導入
「経営コンサルタントに相談するほど、まだ会社は悪くない」
そう考える経営者は少なくありません。
しかし、経営改善の相談で重要なのは、会社が危機的な状況になっているかどうかではありません。
むしろ、まだ対策を選べる段階で相談できるかどうかが重要です。
資金がなくなり、赤字が続き、人材が流出してからでは、選択できる改善策が限られてしまいます。
経営改善は、会社が苦しくなってから始めるものではなく、小さな変化が現れたときから始めるものなのです。
背景
現在の中小企業経営では、人手不足、物価上昇、人件費、価格転嫁、金利、DX、生成AI、事業承継など、多くの経営課題が重なっています。

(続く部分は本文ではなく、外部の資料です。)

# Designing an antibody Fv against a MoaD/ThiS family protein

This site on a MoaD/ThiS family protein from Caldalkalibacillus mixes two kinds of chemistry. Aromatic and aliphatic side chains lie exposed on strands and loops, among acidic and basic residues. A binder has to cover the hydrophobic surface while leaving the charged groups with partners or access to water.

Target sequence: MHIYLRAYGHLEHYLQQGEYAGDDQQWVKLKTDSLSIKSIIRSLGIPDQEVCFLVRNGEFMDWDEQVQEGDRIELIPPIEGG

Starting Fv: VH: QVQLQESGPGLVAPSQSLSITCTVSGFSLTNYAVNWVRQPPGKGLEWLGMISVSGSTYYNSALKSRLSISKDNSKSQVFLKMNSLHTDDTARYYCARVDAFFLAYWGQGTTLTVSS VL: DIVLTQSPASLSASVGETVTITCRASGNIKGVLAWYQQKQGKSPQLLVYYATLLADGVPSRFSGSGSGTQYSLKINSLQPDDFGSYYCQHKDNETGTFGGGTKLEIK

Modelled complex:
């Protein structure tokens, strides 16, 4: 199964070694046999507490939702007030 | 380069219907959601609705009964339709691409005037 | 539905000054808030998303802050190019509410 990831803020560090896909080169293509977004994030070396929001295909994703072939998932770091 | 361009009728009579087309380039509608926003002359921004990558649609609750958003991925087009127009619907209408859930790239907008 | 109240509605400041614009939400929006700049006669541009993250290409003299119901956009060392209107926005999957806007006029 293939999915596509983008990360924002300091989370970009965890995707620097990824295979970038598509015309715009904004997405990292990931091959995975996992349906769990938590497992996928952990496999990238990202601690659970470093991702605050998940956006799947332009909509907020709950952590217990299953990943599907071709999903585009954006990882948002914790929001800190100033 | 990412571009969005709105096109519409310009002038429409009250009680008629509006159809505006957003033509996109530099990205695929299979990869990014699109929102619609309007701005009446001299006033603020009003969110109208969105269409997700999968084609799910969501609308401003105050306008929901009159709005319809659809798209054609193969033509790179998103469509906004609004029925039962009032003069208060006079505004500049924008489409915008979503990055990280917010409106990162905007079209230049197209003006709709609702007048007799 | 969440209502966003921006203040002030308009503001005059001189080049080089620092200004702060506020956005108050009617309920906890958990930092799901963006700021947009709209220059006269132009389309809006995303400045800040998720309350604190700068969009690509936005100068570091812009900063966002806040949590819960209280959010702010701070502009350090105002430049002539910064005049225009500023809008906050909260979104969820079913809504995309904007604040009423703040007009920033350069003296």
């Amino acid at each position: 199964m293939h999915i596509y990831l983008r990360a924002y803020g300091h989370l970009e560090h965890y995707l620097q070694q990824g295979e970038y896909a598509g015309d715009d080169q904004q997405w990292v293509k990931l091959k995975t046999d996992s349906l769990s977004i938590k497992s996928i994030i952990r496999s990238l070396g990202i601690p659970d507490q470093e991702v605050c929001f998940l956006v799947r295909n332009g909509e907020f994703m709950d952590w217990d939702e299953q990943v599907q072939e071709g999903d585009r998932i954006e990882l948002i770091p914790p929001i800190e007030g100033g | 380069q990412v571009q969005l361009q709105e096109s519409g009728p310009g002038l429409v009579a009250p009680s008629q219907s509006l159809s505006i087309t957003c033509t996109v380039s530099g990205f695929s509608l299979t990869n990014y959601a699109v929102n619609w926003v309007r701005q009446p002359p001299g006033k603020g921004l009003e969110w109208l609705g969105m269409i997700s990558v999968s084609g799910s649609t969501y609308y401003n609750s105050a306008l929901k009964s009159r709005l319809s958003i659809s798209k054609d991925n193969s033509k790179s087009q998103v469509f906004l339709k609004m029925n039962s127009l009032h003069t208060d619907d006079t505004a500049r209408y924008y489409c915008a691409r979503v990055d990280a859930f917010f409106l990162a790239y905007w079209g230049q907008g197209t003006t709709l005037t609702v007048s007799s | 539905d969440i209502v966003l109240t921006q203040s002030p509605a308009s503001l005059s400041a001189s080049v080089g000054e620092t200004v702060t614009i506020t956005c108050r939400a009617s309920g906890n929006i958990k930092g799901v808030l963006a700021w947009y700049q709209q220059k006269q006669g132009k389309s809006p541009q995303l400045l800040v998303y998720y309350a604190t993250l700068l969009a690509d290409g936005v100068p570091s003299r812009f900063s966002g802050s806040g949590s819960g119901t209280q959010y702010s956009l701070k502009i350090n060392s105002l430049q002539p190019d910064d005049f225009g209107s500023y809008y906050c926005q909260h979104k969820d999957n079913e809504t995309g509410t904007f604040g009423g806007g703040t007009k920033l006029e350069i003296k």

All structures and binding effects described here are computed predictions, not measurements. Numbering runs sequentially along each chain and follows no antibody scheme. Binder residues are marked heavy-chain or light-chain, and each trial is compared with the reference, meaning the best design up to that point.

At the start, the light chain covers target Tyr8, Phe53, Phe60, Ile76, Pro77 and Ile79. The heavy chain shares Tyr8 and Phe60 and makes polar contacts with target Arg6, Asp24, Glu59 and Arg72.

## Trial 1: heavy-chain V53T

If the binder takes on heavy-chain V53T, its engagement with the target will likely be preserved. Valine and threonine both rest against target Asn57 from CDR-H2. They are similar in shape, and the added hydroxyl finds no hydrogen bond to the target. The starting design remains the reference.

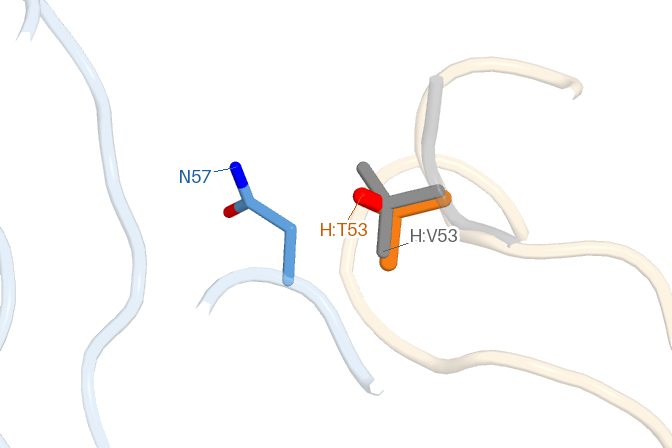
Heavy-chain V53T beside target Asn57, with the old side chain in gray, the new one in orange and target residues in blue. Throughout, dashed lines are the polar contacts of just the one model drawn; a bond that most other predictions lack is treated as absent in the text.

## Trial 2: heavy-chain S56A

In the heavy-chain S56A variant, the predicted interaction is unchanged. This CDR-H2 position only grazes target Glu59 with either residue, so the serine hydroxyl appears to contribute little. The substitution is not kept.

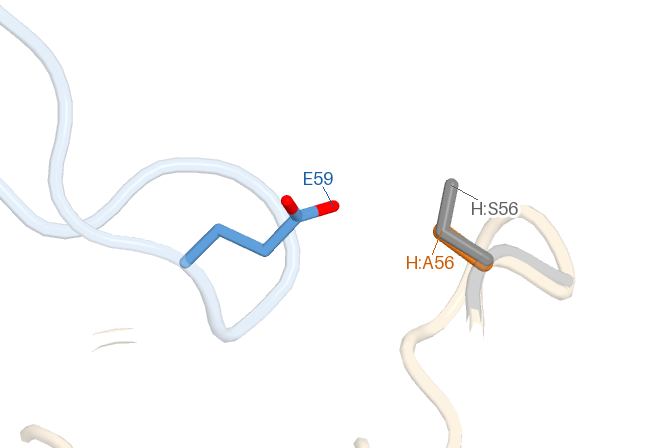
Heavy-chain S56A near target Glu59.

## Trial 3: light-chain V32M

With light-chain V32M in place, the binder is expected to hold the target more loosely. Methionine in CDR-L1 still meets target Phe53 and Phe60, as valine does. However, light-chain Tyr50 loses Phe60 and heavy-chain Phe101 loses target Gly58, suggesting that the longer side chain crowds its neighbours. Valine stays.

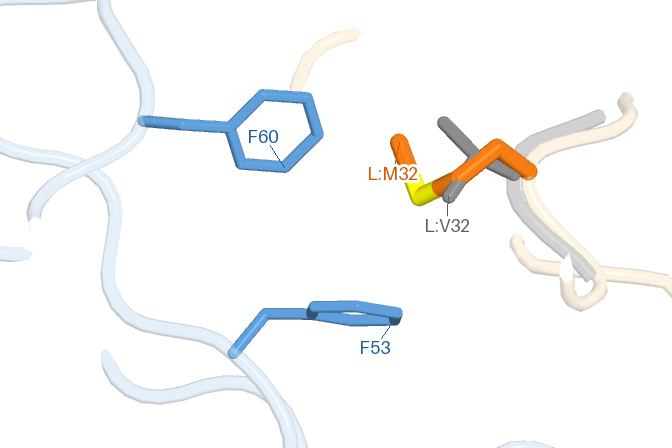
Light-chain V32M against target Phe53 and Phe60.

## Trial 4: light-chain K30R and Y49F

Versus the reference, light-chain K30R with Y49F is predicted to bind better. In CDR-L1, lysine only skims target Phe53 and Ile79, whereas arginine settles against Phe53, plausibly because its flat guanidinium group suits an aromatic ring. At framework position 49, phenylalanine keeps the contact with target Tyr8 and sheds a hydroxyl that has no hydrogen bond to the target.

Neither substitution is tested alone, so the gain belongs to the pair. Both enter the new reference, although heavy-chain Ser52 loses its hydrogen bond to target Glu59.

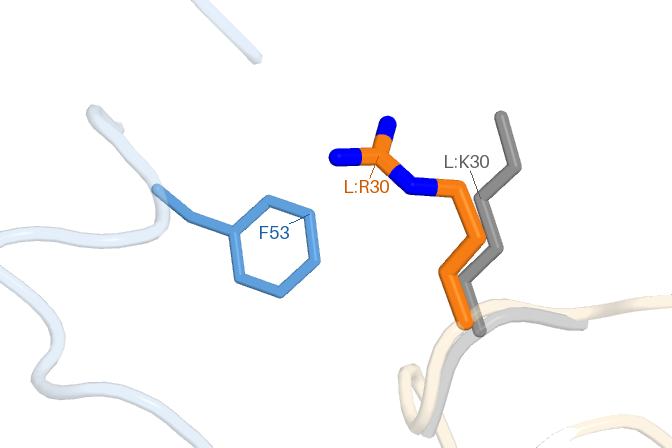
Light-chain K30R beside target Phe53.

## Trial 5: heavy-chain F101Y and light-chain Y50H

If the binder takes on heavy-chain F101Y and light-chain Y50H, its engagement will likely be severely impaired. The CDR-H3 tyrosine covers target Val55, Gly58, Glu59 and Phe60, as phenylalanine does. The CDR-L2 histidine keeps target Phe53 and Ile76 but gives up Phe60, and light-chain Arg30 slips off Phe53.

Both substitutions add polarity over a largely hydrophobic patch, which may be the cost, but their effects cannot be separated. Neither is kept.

金利環境についても、日本銀行が2026年8月13日に公表している無担保コール翌日物金利は0.977%となっており、長期間の超低金利だけを前提とした経営から環境は変化しています。
こうした環境では、問題が表面化してから対応するだけでは、経営判断が後手に回りやすくなります。
中小企業庁も2026年の経営改善支援制度改定で「相談の早期化」を重視しています。
問題の本質
経営問題の怖さは、最初から大きな問題として現れないことです。
専門家への相談を検討したいサインは、例えば次の7つです。
- 売上はあるのに利益が減っている
- 資金繰りに不安を感じ始めた
- 借入金が徐々に増えている
- 社長が現場から抜けられない
- 人材が育たず、離職が増えている
- 業務が属人化し、生産性が上がらない
- 新しい事業や投資について判断に迷っている
重要なのは、一つ一つを別々の問題として見ないことです。
たとえば利益低下の原因が、単純な売上不足とは限りません。
人員配置、価格設定、業務効率、原価管理、営業方法などが複雑に絡んでいることがあります。
中小企業や経営者への影響
中小企業では、経営者自身が会社の中心にいるため、自分の会社を客観的に見ることが難しくなりがちです。
毎日問題を解決していると、
「忙しいから仕方ない」
「今月を乗り越えれば大丈夫」
と考えてしまいます。
しかし、その状態が半年、一年と続けば、会社の体力は少しずつ失われていきます。
経営コンサルタントとしての考察
私は、経営改善の相談で最も良いタイミングは、経営者が「何となく今までと違う」と感じたときだと考えています。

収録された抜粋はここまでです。